Does Homework Really Work?
You know the drill. It's 10:15 p.m., and the cardboard-and-toothpick Golden Gate Bridge is collapsing. The pages of polynomials have been abandoned. The paper on the Battle of Waterloo seems to have frozen in time with Napoleon lingering eternally over his breakfast at Le Caillou. Then come the tears and tantrums - while we parents wonder, Does the gain merit all this pain?
However the drama unfolds night after night, year after year, most parents hold on to the hope that homework (after soccer games, dinner, flute practice, and, oh yes, that childhood pastime of yore known as playing) advances their children academically.
But what does homework really do for kids? Is the forest's worth of book reports and math and spelling sheets the average American student completes in her 12 years of primary schooling making a difference? Or is it just busywork?
Whether or not homework helps, or even hurts, depends on who you ask. If you ask my 12-year-old son, Sam, he'll say, "Homework doesn't help anything. It makes kids stressed-out and tired and makes them hate school more."
Nothing more than common kid bellyaching?
Maybe, but in the fractious field of homework studies, it's worth noting that Sam's sentiments nicely synopsize one side of the ivory tower debate. Books like The End of Homework, The Homework Myth, and The Case Against Homework and the film Race to Nowhere make the case that homework, by taking away precious family time and putting kids under unneeded pressure, is an ineffective way to help children become better learners and thinkers.
One Canadian couple recently took their homework apostasy all the way to the Supreme Court of Canada. After arguing that there was no evidence that it improved academic performance, they won a ruling that exempted their two children from all homework.
So what's the real relationship between homework and academic achievement?
The good news: In an effort to answer this question, researchers have been doing their homework on homework, conducting hundreds of studies over the past several decades. The bad news? Despite scores of studies, definitive conclusions remain a matter of some debate.
"A few studies can always be found to buttress whatever position is desired, while the counter-evidence is ignored," writes the nation's top homework scholar, Harris Cooper, in his 2006 homework meta-study at Duke University's Department of Psychology and Neuroscience.
If you're not ready to make a national case out of your child's nightly worksheets, it's worth knowing that she may be complaining for good reason. For better or worse, homework is on the rise in the United States. A survey done through the University of Michigan found that by the 2002-'03 school year, students ages 6 to 17 were doing twice as much homework as in 1981-'82. The homework ante has been upped as school administrators respond to increasing pressure for their students to perform better on state-mandated tests.
So how can you know if your child is doing the right amount? Who came up with that 10-minutes-per-grade rule that's become the accepted norm? (And if that is the magic number, why is my neighbor's 8-year-old daughter doing two-plus hours a night?)
The oft-bandied rule on homework quantity - 10 minutes a night per grade (starting from between 10 to 20 minutes in first grade) - is ubiquitous. Indeed, go to the National Education Association's website or the national Parent Teacher Association's website, and 10 minutes per grade is the recommended amount for first through 12th grade.

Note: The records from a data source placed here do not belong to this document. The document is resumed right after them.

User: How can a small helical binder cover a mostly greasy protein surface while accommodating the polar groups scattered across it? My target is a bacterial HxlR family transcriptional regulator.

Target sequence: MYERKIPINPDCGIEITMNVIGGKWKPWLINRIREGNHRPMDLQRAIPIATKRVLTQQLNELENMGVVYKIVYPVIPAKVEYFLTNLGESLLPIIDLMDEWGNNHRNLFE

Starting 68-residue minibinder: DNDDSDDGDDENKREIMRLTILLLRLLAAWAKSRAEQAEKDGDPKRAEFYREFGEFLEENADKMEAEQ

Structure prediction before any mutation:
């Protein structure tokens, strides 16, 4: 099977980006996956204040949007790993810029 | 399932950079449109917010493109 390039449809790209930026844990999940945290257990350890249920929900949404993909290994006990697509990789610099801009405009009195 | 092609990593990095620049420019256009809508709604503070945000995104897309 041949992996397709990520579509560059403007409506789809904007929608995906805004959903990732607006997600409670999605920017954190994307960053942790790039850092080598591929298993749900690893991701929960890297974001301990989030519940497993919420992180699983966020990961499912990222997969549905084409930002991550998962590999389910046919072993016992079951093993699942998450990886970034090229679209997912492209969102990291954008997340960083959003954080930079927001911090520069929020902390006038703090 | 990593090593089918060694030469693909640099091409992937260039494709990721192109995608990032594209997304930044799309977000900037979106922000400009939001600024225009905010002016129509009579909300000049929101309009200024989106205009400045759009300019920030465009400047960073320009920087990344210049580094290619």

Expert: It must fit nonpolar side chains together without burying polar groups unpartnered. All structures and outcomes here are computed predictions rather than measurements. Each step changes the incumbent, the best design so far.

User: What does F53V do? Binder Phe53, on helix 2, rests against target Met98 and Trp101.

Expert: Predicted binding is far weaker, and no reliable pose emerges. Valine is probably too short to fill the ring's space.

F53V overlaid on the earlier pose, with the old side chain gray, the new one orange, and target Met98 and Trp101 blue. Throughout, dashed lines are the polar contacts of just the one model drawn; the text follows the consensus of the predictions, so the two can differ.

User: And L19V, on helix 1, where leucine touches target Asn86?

But where did it come from? "The source [of that figure] was a teacher who walked up to me after a workshop I did about 25 years ago," says Cooper. "I'd put up a chart showing middle school kids who reported doing an hour to an hour and a half were doing just as well as high schoolers doing two hours a night. The teacher said, 'That sounds like the 10-minute rule.'" He adds with a laugh, "I stole the idea."
If you think your child is doing too much homework, Cooper recommends talking with her teacher. "Often there is a miscommunication about the goals of homework assignments," he says. "What appears to be problematic for kids, why they are doing an assignment, can be cleared up with a conversation." Also, Cooper suggests taking a careful look at how your child is doing her assignments. It may seem like they're taking two hours, but maybe she's wandering off frequently to get a snack or listening to her iPod.
If your child is dutifully doing her work but still burning the midnight oil, it's worth intervening to make sure she gets enough sleep. Recent studies suggest that proper sleep may be far more essential to brain and body development.
In fact, for elementary school-age children, there is no measureable academic advantage to homework. For middle-schoolers, there is a direct correlation between homework and achievement if assignments last between one to two hours per night. After two hours, however, achievement doesn't improve. For high schoolers, two hours appears optimal. As with middle-schoolers, give teens more than two hours a night, and academic success flatlines.
Just as revealing, it appears that grade level has a direct impact on homework's effectiveness.
In a previous meta-study conducted in 1989, Cooper's team at Duke University found that grade level heavily influences how much homework helps with academic advancement (as measured by standardized and class test scores.) It appears middle- and high schoolers have much to gain academically by doing their homework. The average high school student doing homework outperformed 69% of the students in a class with no homework. Homework in middle school was half as effective. In elementary school, there is no measurable correlation between homework and achievement.
Despite all the research, homework remains something of a mystery. Until Cooper and other researchers discover the best homework practices at every stage of a student's development, parents will need to use their own best judgment.